**GIVEN DATA**
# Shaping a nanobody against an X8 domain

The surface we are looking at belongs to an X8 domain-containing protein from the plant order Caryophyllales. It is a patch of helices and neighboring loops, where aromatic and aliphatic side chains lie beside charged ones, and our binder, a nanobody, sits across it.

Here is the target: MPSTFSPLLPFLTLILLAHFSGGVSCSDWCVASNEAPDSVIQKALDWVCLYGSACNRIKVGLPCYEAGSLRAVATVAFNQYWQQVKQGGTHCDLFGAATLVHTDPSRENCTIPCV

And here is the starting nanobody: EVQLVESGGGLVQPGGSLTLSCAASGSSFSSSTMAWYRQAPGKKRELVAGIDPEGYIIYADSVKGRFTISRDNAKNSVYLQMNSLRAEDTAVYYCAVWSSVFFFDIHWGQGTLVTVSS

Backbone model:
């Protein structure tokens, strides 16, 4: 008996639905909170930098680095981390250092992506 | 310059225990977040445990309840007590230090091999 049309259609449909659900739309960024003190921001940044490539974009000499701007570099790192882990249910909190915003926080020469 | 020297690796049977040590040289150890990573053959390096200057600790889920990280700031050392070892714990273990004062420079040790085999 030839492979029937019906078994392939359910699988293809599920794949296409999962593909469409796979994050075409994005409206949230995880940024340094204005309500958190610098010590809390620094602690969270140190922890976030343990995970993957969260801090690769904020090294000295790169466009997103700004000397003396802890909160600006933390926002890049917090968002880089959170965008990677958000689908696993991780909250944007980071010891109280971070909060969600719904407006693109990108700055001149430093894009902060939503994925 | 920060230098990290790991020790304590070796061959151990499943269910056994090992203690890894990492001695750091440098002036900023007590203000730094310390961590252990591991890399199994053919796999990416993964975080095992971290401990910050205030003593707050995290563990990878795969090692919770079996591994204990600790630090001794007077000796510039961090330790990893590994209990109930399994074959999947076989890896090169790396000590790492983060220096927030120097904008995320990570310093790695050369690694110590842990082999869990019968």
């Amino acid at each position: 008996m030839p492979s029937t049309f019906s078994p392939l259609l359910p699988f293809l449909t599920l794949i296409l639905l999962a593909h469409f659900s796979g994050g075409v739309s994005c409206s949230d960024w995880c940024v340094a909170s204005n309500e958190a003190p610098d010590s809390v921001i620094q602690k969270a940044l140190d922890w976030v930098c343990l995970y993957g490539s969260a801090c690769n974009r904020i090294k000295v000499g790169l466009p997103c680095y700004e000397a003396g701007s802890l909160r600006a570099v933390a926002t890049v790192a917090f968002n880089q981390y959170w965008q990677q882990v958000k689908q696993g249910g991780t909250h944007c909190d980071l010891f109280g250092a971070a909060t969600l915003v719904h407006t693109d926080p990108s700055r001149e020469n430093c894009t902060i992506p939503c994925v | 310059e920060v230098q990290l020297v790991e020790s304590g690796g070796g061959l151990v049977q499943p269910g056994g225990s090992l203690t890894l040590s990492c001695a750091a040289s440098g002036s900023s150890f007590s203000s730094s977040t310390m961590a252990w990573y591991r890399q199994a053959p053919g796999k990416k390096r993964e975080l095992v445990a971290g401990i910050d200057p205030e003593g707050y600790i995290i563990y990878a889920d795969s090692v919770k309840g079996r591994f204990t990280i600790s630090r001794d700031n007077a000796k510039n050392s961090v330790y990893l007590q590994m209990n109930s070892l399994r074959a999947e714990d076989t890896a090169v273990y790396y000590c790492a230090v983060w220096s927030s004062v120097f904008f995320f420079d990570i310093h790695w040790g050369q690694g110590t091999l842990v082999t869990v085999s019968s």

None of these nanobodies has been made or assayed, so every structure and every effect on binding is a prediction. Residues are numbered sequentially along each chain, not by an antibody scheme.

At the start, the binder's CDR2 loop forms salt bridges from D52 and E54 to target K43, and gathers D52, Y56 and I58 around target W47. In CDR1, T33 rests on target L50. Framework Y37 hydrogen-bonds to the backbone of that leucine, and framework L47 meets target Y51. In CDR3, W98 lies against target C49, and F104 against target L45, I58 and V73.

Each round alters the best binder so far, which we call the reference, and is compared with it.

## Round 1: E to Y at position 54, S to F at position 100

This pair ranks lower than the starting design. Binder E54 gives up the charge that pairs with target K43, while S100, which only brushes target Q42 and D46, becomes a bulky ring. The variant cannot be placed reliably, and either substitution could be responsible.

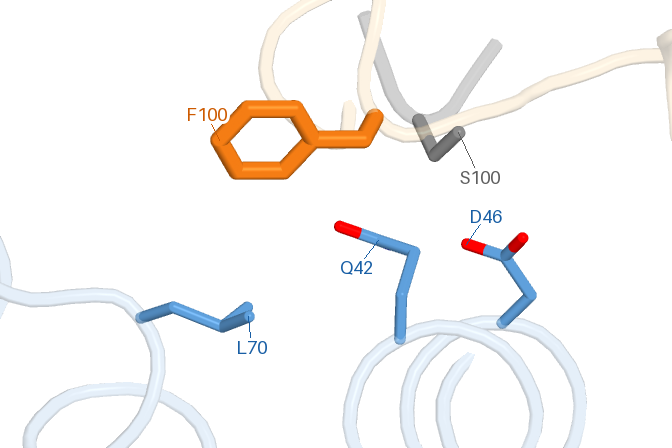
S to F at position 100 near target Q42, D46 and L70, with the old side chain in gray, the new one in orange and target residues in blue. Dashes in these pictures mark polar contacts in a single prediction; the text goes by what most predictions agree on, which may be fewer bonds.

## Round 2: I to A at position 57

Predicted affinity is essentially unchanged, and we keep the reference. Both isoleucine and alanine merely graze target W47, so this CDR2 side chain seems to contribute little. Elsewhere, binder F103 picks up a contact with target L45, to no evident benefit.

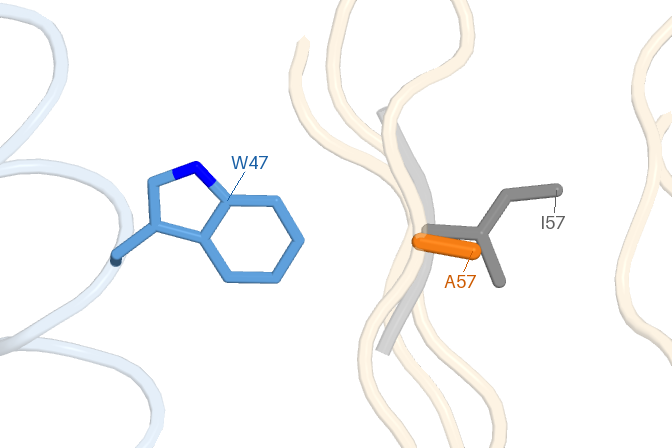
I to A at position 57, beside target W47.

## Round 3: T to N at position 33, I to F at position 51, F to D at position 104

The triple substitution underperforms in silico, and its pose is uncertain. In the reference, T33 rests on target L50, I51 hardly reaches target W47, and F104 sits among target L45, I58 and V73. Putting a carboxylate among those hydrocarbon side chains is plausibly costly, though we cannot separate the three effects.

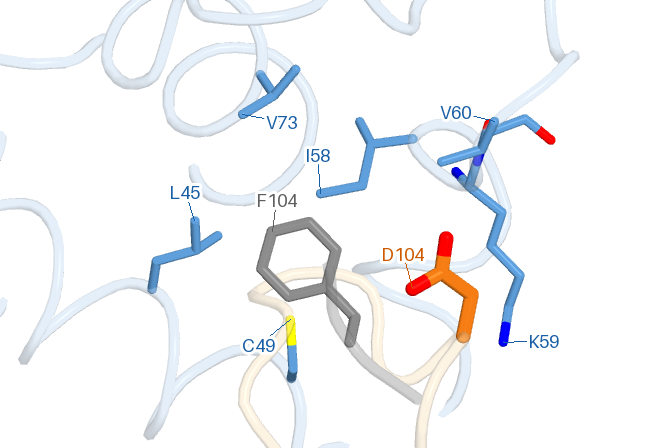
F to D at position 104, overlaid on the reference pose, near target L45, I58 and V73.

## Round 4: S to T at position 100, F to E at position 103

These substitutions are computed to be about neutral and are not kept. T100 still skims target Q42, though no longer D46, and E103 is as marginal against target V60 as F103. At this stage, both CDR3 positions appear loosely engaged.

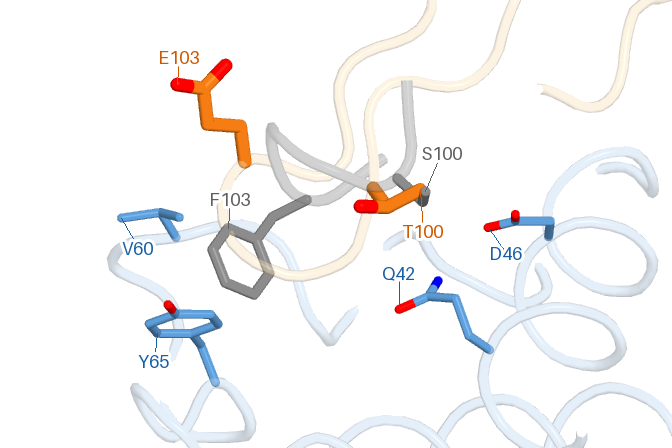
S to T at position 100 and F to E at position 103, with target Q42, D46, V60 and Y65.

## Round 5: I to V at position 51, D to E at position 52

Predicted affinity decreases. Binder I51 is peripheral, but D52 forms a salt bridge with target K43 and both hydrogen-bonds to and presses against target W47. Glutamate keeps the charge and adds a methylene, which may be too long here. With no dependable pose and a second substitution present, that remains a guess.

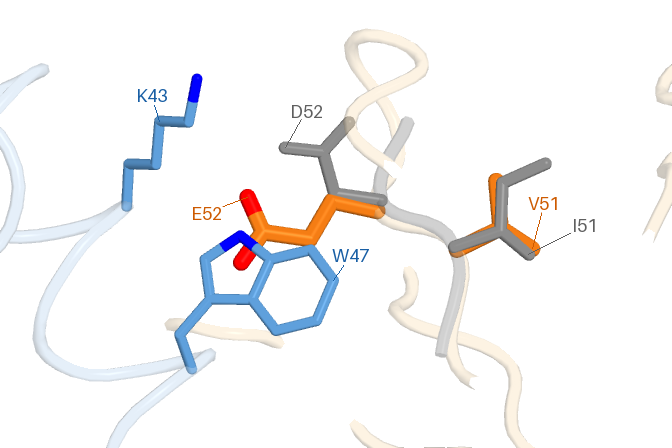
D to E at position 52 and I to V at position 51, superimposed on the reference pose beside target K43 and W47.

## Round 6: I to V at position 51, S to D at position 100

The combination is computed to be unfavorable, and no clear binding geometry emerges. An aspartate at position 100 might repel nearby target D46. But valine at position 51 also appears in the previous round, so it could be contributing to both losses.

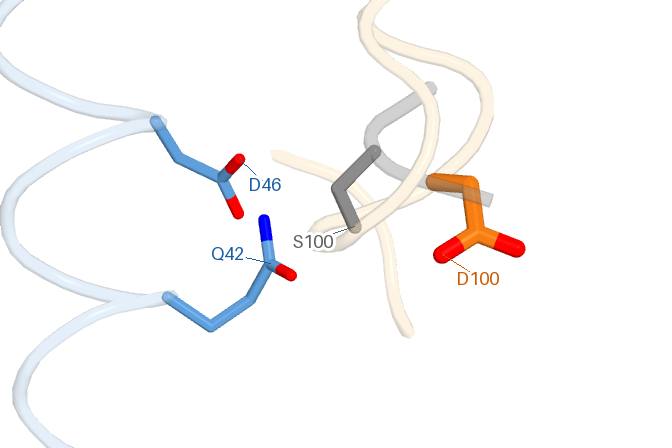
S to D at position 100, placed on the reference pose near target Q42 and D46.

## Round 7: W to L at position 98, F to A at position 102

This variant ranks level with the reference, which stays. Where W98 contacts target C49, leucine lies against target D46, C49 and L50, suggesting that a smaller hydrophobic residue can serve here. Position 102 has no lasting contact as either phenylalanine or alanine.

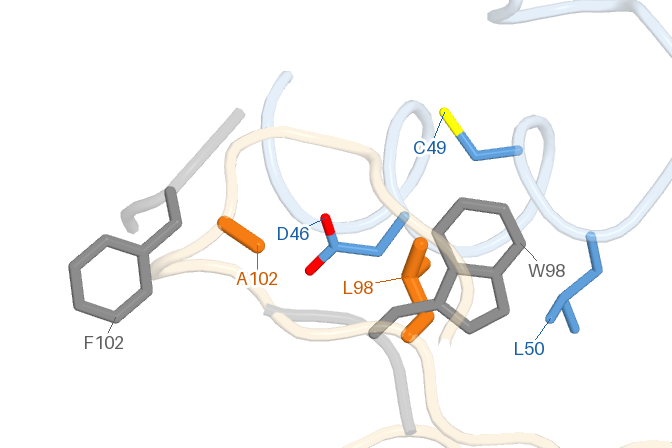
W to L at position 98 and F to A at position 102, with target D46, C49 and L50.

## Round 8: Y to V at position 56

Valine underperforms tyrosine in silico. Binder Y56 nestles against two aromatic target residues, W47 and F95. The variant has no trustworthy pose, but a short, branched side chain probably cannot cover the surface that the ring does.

**WHAT THE TASK REQUIRES**
Look above for the line with "## Round 6: I" and the line with "## Round 7: W", then restate exactly those two lines and all lines between them, with no pictures.

**EXERCISE RESPONSE**
## Round 6: I to V at position 51, S to D at position 100

The combination is computed to be unfavorable, and no clear binding geometry emerges. An aspartate at position 100 might repel nearby target D46. But valine at position 51 also appears in the previous round, so it could be contributing to both losses.

S to D at position 100, placed on the reference pose near target Q42 and D46.

## Round 7: W to L at position 98, F to A at position 102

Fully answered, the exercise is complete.